Sheffold sat down beside her. “You wouldn’t listen,” he said. “There was no recrimination in his words, only an ineffable sadness. How do you like yourself? How high is the price now? Was it worth murder, Laurel?”

Laurel sat motionless.

“Bannerman was frightened,” Sheffold said. “He wouldn’t let Julian come near him. So he had to be decoyed. That’s the way it happened, wasn’t it?”

She nodded, but she couldn’t speak.

“Julian told him he would have you drive the car out there. Bannerman didn’t know you, but all Julian had to do was give a description. Bannerman would do the rest.”

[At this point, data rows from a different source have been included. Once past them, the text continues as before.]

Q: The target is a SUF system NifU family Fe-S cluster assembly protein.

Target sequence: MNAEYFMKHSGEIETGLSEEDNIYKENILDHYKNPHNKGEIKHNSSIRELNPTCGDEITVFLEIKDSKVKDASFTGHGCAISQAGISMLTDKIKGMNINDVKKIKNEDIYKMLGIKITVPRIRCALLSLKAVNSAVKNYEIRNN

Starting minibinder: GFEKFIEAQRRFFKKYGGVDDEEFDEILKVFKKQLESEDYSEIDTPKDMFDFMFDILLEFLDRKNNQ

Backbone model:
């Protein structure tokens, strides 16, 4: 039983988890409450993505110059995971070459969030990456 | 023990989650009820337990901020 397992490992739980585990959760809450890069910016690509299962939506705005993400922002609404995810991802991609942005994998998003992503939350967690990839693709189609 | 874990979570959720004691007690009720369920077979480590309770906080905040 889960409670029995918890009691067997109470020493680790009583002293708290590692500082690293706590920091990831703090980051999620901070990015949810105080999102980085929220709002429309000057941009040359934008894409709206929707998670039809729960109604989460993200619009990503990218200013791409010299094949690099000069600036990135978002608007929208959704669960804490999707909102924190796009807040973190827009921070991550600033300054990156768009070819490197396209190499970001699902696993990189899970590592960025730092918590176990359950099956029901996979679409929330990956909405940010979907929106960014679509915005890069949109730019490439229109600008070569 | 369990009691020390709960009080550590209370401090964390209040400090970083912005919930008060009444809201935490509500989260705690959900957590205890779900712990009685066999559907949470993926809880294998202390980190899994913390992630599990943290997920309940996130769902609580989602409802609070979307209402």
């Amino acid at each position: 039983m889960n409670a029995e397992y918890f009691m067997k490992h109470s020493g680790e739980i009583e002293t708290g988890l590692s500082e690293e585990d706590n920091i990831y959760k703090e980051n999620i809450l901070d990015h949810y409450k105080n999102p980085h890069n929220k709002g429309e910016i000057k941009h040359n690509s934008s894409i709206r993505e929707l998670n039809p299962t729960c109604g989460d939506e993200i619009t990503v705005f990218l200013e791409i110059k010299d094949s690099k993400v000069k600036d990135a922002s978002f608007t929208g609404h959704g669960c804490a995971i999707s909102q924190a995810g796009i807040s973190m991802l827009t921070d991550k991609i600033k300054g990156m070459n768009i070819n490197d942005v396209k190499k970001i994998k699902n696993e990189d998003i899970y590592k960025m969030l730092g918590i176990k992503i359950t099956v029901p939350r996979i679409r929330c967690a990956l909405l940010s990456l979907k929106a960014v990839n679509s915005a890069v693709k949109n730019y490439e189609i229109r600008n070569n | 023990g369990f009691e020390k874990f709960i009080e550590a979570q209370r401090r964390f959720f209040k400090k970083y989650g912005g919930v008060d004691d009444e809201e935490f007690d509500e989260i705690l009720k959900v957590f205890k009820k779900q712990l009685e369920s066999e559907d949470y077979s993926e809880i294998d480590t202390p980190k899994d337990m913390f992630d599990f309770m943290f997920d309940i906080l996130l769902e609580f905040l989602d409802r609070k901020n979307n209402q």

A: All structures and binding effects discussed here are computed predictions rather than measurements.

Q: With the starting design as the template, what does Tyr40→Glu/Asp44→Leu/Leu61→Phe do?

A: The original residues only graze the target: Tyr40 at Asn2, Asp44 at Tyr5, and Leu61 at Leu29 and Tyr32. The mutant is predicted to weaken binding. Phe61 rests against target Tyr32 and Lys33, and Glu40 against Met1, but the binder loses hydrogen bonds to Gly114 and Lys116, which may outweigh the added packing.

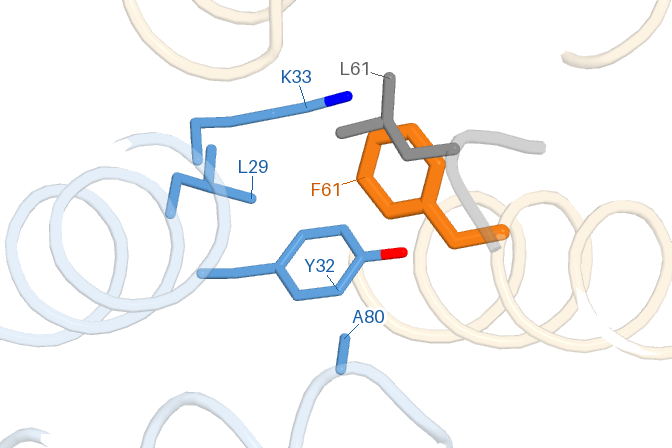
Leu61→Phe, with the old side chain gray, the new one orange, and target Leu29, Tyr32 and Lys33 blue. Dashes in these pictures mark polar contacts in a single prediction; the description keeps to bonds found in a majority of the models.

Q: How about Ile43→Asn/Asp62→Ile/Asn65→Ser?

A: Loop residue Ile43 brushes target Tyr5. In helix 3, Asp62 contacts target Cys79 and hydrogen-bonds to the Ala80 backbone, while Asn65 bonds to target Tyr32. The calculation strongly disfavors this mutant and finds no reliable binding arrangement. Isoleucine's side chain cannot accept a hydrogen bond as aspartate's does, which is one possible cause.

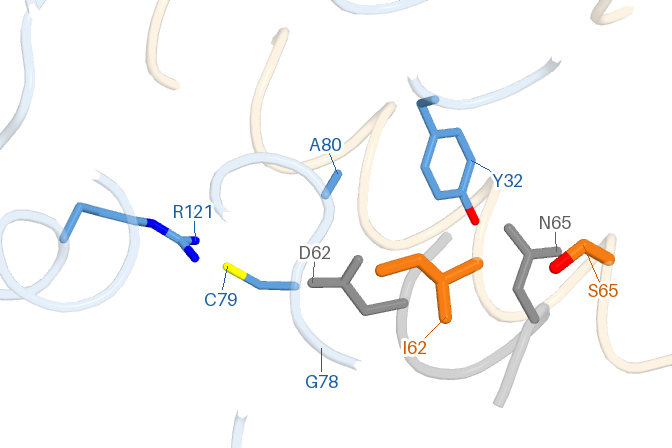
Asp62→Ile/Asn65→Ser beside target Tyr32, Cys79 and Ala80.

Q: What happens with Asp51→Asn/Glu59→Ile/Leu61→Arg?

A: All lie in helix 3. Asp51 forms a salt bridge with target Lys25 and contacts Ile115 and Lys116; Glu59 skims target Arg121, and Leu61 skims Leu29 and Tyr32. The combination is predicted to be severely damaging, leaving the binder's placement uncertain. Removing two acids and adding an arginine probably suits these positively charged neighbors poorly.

“Oh, Pete,” she sobbed. “It was terrible. He was like a madman. He tried to kiss me. I got away and ran. Then I heard the shot. I didn’t know where it came from — I still don’t. I went back to the car. He was dead. And there was no one around.”

“He was hiding in the turtle-back,” Sheffold told her.

“I ran down the road,” Laurel said. “I thought I’d lose my mind! I don’t remember how I got to the bus stop.”

She put a hand on his wrist. “Pete — you were right. The price is too high. I’ll go home now if it isn’t too late — with the police I mean.”

“It’s okay,” he said. “Julian didn’t mention you to me, so he’ll cover you.”

“I’ll have dreams,” she whispered. “The rest of my life. I’ll see him there, dead, and my lipstick on his face!”

“Go home, Laurel. You’ll be all right. And some day you’ll forget.”

She stood up quickly, then hesitated. “What about you, Pete?”

“I’ll have to stay till the bitter end.” He didn’t look at her. “I’m a material witness — against my best friend!”

“Thanks for all you’ve done. I always seem to be saying that, don’t I?” She bent suddenly and pressed her cheek against his hair. “Good-bye, Pete.”

Sheffold called, “Laurel.” The footsteps came back. “Where’s your home?”

“Agler, Illinois. It’s a nice little town. Pete, you’d like it.”

“Maybe I would,” he agreed. “One of these days I might come through.”

“I won’t be a blonde then,” she said, in a voice so low he could hardly hear it. “Maybe you won’t know me.”

He smiled at her. “Honey,” he said gently, “I’ll always know you.”